Capacity varies widely depending on the brand and size. Smaller discs hold around 18 to 30 ml, while the largest options hold 70 to 79 ml. For reference, the average person loses about 30 to 40 ml of fluid during an entire period, so even a mid-size disc can often be worn for up to 12 hours before needing to be emptied. Both disposable and reusable versions exist.

How Insertion and Removal Work

To insert a menstrual disc, you pinch the rim so it narrows, then slide it into the vaginal canal angled down and back toward the tailbone. Once it’s as far back as it will go, you tuck the front edge of the rim up behind the pubic bone. That tuck is what keeps it securely in place. Many people find it easiest to insert while sitting on the toilet, standing with one leg propped up, or squatting.

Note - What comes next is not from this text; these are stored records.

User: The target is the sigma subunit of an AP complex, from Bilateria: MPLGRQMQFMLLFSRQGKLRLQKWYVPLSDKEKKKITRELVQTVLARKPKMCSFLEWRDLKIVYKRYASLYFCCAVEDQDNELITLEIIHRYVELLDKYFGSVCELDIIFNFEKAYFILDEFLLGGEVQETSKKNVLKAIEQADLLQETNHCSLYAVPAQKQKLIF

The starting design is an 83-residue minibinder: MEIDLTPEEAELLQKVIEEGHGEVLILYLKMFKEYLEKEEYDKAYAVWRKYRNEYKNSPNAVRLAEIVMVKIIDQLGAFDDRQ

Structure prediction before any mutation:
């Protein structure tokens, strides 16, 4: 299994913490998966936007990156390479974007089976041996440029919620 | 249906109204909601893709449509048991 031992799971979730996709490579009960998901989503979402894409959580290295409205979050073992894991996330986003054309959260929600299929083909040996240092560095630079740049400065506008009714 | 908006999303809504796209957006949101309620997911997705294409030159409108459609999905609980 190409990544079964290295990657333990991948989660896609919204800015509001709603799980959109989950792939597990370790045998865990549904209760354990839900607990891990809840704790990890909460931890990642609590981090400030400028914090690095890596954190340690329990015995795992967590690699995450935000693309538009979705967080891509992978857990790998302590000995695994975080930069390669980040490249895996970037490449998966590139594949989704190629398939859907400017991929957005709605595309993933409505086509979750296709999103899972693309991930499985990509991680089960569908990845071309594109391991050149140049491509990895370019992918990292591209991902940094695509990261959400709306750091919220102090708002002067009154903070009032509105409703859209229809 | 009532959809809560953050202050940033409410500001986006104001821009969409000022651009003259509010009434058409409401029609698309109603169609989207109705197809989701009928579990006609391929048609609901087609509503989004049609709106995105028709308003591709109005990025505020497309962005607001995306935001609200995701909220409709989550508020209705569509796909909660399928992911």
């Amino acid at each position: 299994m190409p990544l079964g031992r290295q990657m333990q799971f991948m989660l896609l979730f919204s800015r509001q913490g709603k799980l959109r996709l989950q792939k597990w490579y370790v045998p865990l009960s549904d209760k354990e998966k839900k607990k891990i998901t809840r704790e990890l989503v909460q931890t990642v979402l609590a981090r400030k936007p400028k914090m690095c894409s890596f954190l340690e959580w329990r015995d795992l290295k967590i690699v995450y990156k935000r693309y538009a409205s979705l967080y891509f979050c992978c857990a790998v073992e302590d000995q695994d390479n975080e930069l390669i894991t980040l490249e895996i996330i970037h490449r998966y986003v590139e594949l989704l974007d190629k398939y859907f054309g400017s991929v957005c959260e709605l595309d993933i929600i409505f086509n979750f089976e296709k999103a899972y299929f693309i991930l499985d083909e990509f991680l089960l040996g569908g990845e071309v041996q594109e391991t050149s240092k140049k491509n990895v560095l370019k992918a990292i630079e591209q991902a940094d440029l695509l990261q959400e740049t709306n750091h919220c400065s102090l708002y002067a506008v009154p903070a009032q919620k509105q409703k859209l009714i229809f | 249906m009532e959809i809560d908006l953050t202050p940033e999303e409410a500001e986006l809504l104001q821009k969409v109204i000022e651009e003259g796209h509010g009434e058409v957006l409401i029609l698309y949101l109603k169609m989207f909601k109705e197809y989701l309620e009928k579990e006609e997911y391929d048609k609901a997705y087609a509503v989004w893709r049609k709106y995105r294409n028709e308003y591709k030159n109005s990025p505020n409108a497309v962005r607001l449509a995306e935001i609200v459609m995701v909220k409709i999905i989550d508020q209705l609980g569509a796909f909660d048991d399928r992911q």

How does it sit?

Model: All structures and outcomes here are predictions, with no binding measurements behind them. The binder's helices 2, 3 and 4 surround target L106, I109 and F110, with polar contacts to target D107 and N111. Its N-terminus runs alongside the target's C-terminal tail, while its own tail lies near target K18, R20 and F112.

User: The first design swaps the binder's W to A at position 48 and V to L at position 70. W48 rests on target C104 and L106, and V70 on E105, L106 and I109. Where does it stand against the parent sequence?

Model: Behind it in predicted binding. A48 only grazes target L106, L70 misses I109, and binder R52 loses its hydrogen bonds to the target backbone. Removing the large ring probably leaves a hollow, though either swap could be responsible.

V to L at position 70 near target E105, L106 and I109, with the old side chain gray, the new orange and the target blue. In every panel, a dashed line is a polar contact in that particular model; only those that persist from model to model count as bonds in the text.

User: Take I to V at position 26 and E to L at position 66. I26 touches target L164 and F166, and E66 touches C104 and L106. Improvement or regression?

Removal involves hooking a finger under the front rim and slowly pulling the disc out while keeping it level. Bearing down slightly, as if having a bowel movement, helps pop the rim out from behind the pubic bone and makes the disc easier to reach. There’s a learning curve with the first few uses, but most people get comfortable within a cycle or two.

Smart Rings That Track Your Cycle

A newer meaning of “period ring” refers to a wearable smart ring, worn on the finger, that monitors your menstrual cycle using body temperature and other signals. The Oura Ring is the most well-known example, though the Evie Ring was designed specifically with menstrual health tracking in mind.

These rings contain tiny temperature sensors called thermistors that continuously measure skin temperature at the finger. After ovulation, your body temperature rises by roughly 0.3 to 0.7°C and stays elevated until your next period begins. The ring’s software detects this sustained temperature shift to estimate when you ovulated and, by extension, when your next period is likely to arrive. Some rings also factor in heart rate, breathing rate, and heart rate variability for more accurate predictions.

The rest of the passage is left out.